那個笑多少有些得逞,黑沉的眸子裡沉色漸漸消散,猶如江上飄蕩的漣漪,蕩漾開去,連眼底都是笑意。
沈懷霜身上像滾過熱浪,熱意又剎那退散了下去:「你是故意問我的?」
少年笑容頓了一下。
沈懷霜起身,被褥窸窸窣窣,他捲走了鍾煜身上的被子,半低頭時,黑髮擦過下巴,清明的眼裡晃過水光。
他推了鍾煜一下,清了清嗓子,冷道:「下去。」
「先生,先生。」少年的話語急促,「我、我聽明白了。」
誰教他這樣的?
「下去!」
沈懷霜又推了鍾煜一下。
「先生,先生。」鍾煜抬起臂膀,擋了兩下。他躺在原地,又結結實實挨了沈懷霜兩下打。對面沒到他,他就越發忍不住,越躲越想笑。
「你別推我,我要掉下去了。」
沈懷霜不讓,鍾煜又從前面反抓住他的手,小心地避開了沈懷霜虎口處,被褥窸窸窣窣,鍾煜乾脆把沈懷霜撲到,連著被子,他和沈懷霜像扭打在一起的獸,扭打過了,又互相撲在一起。

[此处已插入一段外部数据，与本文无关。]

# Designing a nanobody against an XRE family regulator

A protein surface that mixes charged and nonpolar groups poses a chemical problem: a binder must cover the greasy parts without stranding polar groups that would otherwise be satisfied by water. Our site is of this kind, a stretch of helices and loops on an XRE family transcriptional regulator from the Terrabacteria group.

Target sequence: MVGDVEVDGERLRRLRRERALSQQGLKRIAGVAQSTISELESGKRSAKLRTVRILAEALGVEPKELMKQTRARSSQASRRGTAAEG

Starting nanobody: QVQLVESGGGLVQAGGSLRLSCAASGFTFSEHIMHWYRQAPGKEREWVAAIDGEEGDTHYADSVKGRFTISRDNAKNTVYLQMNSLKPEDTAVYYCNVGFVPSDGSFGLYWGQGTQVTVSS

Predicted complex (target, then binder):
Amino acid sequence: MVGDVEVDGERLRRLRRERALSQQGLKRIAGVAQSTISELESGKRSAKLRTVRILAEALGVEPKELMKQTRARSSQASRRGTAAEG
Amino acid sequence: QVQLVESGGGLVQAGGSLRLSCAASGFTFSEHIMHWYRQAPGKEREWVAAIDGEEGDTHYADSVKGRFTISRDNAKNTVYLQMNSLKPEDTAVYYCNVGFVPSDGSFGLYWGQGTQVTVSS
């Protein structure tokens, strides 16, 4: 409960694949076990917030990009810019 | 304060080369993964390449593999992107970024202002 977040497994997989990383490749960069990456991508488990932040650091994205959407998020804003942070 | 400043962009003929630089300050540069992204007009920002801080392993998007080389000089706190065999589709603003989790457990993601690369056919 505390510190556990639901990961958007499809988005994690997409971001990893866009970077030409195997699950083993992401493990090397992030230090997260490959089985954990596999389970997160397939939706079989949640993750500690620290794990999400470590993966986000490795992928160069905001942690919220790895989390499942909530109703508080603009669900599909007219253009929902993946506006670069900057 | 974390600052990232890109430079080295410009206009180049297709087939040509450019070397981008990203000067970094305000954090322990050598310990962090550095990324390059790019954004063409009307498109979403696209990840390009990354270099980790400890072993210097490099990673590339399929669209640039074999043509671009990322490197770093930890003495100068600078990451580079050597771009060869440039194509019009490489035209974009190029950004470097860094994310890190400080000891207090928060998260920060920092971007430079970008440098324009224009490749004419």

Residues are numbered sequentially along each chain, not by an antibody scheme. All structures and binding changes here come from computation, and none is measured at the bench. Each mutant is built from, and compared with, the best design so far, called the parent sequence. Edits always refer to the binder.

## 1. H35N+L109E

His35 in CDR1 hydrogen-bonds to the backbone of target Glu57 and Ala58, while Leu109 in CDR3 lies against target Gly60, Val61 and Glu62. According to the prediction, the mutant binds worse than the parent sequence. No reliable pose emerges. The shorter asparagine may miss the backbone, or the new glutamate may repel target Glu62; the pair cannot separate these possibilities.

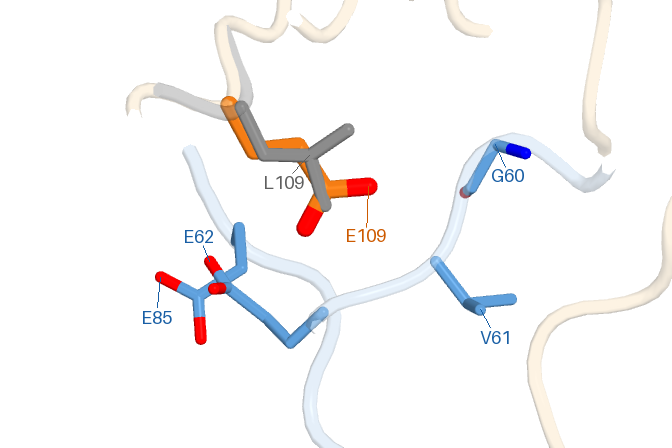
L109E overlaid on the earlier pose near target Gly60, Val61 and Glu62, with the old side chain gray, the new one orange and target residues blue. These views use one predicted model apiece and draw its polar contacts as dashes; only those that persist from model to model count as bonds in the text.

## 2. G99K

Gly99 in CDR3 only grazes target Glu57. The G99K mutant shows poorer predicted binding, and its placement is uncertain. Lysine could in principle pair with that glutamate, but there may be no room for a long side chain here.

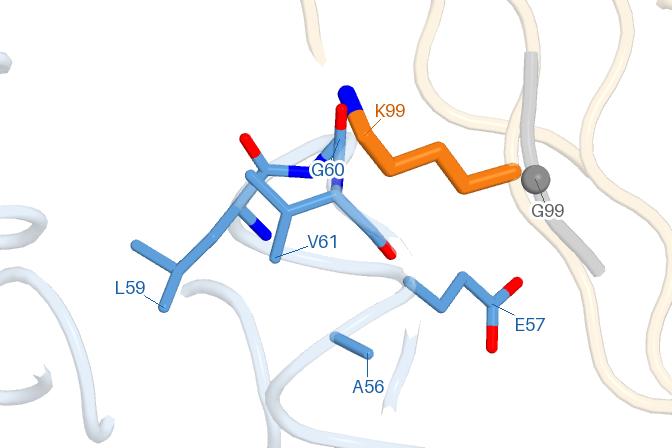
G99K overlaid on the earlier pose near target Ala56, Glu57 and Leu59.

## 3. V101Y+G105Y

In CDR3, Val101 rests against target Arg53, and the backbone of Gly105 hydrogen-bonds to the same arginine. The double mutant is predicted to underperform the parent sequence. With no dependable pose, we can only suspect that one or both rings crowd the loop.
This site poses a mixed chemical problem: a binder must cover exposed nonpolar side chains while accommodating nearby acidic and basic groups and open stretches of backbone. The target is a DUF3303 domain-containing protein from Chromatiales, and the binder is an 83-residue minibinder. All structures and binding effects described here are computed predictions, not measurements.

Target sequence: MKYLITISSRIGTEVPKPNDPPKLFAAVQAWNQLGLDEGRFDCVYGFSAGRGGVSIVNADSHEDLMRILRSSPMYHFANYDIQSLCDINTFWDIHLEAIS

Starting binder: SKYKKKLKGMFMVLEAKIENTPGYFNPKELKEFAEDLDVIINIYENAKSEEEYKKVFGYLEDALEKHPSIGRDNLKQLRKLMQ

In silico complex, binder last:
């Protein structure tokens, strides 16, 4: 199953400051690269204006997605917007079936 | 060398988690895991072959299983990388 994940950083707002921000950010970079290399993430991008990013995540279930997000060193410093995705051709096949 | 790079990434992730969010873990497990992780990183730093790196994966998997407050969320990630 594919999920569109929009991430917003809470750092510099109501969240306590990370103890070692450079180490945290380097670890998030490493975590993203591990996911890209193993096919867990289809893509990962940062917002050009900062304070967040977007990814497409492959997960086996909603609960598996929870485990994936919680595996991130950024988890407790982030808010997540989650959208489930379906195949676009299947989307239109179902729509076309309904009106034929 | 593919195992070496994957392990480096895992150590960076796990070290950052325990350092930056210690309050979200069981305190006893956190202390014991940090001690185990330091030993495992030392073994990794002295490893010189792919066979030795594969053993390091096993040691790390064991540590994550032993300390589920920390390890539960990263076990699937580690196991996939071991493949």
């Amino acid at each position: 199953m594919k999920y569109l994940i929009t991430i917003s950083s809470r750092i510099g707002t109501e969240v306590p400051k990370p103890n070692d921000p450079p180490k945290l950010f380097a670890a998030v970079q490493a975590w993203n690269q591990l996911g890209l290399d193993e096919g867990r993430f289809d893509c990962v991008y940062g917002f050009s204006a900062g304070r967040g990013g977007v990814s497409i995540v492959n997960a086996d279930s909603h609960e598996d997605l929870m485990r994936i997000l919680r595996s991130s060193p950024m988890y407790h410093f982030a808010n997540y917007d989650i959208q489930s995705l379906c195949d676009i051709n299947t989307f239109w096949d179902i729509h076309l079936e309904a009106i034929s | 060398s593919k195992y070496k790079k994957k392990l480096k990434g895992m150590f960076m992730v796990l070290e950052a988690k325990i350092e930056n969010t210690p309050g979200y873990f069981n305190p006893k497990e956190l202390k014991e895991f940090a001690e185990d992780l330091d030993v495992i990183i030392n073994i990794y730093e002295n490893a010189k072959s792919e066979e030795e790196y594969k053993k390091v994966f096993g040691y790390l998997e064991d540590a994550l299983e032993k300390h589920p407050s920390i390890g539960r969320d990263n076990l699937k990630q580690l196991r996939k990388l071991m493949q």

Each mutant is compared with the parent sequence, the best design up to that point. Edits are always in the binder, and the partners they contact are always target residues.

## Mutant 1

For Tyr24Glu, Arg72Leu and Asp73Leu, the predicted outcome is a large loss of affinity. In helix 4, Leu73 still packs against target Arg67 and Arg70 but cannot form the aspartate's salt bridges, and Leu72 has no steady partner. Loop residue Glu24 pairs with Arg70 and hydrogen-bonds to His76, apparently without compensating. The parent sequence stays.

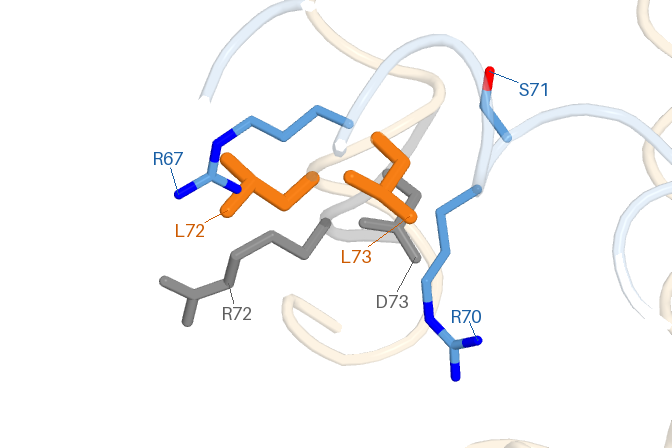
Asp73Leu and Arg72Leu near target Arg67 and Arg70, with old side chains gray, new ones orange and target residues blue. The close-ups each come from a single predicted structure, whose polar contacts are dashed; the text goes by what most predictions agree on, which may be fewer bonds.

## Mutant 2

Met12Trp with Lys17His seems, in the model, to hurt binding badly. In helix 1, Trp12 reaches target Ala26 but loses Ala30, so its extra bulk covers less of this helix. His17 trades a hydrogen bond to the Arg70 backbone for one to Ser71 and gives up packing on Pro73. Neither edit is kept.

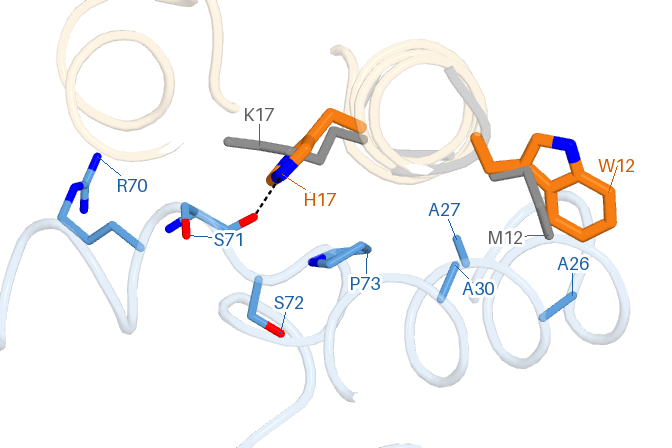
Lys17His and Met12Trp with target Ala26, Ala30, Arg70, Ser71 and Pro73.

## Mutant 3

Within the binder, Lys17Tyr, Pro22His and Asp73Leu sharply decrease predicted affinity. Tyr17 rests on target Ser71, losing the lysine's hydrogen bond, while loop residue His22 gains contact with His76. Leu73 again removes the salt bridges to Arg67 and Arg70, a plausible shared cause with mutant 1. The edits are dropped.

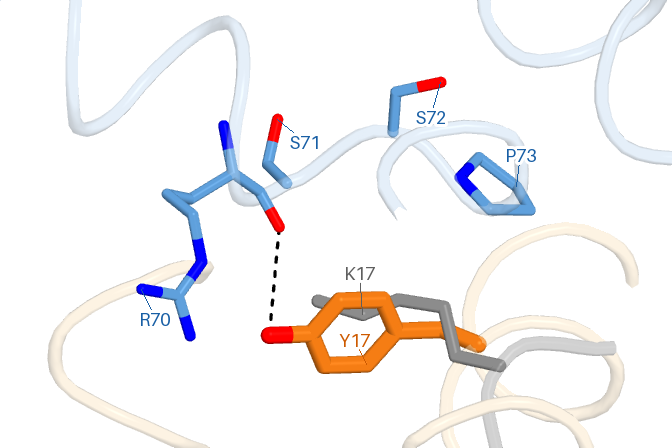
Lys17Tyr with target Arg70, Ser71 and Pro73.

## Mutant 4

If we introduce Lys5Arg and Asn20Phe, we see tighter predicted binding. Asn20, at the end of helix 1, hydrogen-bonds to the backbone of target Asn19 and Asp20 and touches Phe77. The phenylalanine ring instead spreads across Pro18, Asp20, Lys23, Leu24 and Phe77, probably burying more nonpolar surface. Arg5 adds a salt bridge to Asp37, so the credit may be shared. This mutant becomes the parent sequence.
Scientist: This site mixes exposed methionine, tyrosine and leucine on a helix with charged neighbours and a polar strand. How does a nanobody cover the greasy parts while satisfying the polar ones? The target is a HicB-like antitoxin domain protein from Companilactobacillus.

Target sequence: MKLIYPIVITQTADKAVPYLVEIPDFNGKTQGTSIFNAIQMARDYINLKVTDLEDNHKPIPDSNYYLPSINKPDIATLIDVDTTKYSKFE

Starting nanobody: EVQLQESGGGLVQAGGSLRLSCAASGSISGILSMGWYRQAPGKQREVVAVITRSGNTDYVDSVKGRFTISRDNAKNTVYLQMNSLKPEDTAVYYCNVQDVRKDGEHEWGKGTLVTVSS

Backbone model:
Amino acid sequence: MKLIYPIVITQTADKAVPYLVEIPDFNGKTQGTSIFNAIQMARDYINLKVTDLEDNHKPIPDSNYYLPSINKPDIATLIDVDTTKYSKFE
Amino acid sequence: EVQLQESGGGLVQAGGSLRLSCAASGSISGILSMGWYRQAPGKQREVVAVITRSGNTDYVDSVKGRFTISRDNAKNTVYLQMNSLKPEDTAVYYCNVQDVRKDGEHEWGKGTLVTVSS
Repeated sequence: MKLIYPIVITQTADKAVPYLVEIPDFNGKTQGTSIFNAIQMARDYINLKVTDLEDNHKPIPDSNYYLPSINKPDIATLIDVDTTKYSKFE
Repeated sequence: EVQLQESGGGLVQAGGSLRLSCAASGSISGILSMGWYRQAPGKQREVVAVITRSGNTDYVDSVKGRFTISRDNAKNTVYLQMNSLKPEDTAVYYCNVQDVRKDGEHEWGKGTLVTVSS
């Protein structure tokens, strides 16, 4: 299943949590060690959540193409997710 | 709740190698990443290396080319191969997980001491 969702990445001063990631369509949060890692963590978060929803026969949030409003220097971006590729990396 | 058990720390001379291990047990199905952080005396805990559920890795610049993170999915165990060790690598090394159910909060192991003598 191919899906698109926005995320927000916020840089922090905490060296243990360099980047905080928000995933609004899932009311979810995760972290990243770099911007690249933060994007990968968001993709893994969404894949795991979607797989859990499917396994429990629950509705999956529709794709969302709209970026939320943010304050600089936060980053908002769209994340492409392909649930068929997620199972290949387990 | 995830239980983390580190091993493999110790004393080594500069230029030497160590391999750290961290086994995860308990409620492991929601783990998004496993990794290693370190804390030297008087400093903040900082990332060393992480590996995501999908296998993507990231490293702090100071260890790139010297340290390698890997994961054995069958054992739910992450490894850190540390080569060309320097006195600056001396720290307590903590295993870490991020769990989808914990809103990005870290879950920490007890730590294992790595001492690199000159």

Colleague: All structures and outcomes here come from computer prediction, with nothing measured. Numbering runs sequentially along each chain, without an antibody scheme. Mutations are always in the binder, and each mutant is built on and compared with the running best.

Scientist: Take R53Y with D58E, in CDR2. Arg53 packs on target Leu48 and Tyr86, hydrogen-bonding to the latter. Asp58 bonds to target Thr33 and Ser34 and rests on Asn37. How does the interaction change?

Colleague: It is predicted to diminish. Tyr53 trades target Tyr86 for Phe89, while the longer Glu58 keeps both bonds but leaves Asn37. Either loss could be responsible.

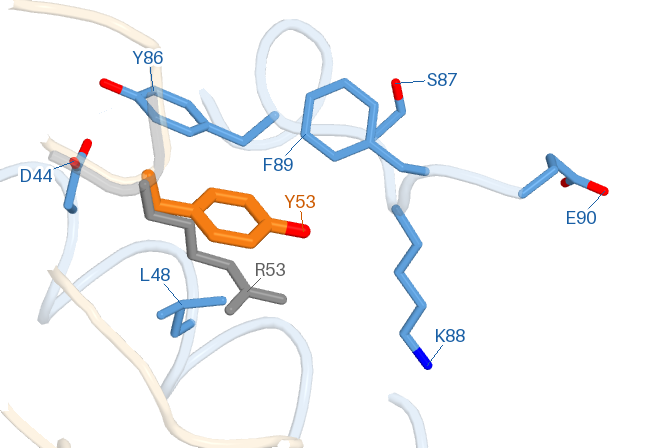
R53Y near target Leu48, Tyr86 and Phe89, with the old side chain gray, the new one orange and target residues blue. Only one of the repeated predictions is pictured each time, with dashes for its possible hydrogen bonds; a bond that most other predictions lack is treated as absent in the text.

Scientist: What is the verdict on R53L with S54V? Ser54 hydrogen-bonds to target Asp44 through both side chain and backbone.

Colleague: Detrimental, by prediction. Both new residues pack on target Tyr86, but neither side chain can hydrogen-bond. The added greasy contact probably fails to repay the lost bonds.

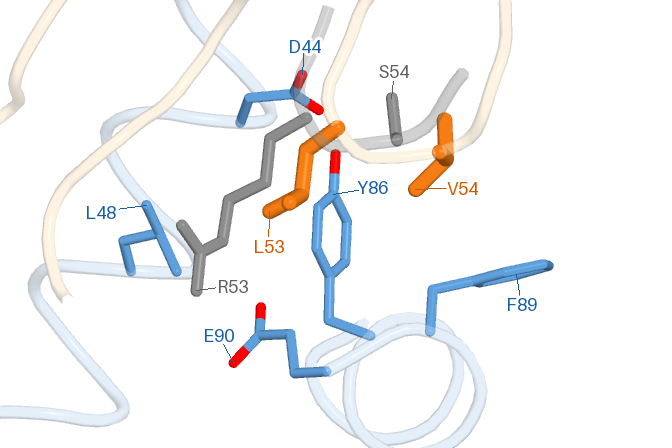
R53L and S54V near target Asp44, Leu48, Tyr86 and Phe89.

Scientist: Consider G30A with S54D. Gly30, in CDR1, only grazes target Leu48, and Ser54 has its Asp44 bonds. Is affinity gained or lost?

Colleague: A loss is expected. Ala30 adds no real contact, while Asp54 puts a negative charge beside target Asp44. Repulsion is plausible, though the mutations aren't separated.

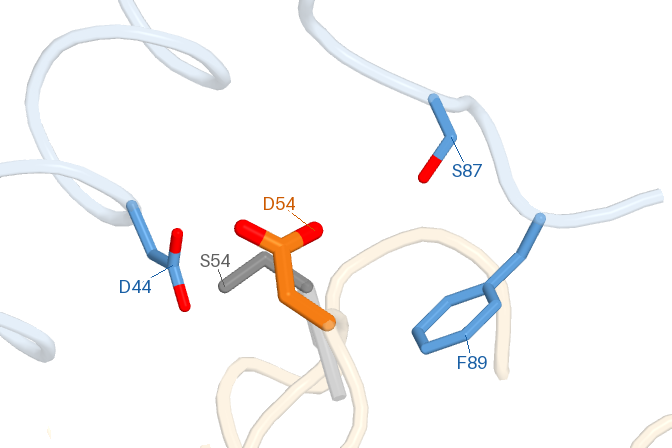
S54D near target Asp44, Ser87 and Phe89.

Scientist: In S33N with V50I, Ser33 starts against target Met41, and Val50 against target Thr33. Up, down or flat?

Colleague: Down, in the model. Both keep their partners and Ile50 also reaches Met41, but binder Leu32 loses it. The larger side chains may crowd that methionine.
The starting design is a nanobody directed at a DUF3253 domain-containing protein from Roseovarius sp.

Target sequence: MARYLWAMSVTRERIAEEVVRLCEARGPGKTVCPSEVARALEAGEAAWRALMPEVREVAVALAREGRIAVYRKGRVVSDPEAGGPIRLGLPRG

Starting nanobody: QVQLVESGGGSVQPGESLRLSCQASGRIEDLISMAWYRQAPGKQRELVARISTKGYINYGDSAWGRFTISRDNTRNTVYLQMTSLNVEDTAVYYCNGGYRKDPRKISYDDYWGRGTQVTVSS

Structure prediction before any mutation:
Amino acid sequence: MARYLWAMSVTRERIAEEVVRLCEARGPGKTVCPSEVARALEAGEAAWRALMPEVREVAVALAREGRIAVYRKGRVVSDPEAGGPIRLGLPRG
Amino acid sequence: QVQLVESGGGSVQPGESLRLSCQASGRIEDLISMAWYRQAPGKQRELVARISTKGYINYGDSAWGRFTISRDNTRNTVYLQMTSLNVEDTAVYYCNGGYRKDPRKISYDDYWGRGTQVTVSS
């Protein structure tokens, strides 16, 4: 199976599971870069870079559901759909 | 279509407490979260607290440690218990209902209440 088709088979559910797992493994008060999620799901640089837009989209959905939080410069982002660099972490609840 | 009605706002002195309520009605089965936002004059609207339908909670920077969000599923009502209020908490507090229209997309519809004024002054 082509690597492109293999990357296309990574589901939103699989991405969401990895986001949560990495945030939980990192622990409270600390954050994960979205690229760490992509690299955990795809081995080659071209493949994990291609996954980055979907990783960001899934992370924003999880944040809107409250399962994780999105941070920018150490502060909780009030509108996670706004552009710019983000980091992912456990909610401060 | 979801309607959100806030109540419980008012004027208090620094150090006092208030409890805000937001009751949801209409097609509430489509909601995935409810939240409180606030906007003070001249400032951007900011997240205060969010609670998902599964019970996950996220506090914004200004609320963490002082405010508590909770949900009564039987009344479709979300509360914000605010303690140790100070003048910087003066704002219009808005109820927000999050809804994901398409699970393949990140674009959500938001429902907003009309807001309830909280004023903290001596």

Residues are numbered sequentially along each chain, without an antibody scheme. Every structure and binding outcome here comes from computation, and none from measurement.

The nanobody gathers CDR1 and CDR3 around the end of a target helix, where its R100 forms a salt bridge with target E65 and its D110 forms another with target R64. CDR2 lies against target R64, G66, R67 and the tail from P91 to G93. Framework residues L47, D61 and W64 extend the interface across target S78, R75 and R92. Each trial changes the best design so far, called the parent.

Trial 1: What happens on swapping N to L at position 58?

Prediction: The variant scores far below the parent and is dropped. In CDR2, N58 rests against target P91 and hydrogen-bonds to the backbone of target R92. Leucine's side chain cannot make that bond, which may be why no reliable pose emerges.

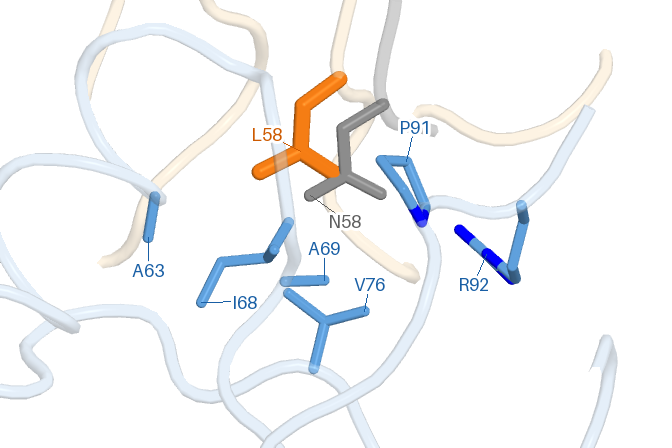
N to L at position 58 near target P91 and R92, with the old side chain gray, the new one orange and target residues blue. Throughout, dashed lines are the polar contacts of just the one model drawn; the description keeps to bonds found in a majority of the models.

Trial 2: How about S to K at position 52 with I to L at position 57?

他們壓在被褥上,滾了兩圈,身上覆蓋著白色的薄被,像落入一個極其隱秘的幻境中。
「先生,我抓到你了。」
鍾煜和沈懷霜平躺在一起,他只是鬆鬆地抓著沈懷霜的兩隻手,可他卻覺得自己像抓住了所有,緩緩把那雙手扣了下來,那雙黑沉的眸子一暗一亮。
他躲在被子裡,像暴雨時找到了避雨處的動物,抬眸時,像落了極安定的光。
沈懷霜在他身側看他,目光嗔怪,卻沒鬆手:「你夜裡找我,到底做什麼事?」
「就是想找你。」鍾煜鬆了鬆手上的力道。
「沒有別的理由。就是想留在你身邊,看看你。」
「在畫境的那幾個月。」
「我很想你。」
鍾煜緩緩說了出來,那些獨自在畫境渡過的日日夜夜,在那幾場深如深淵,幾乎讓他爬不出來的修羅夢境裡。
想這樣就和沈懷霜躺在一起。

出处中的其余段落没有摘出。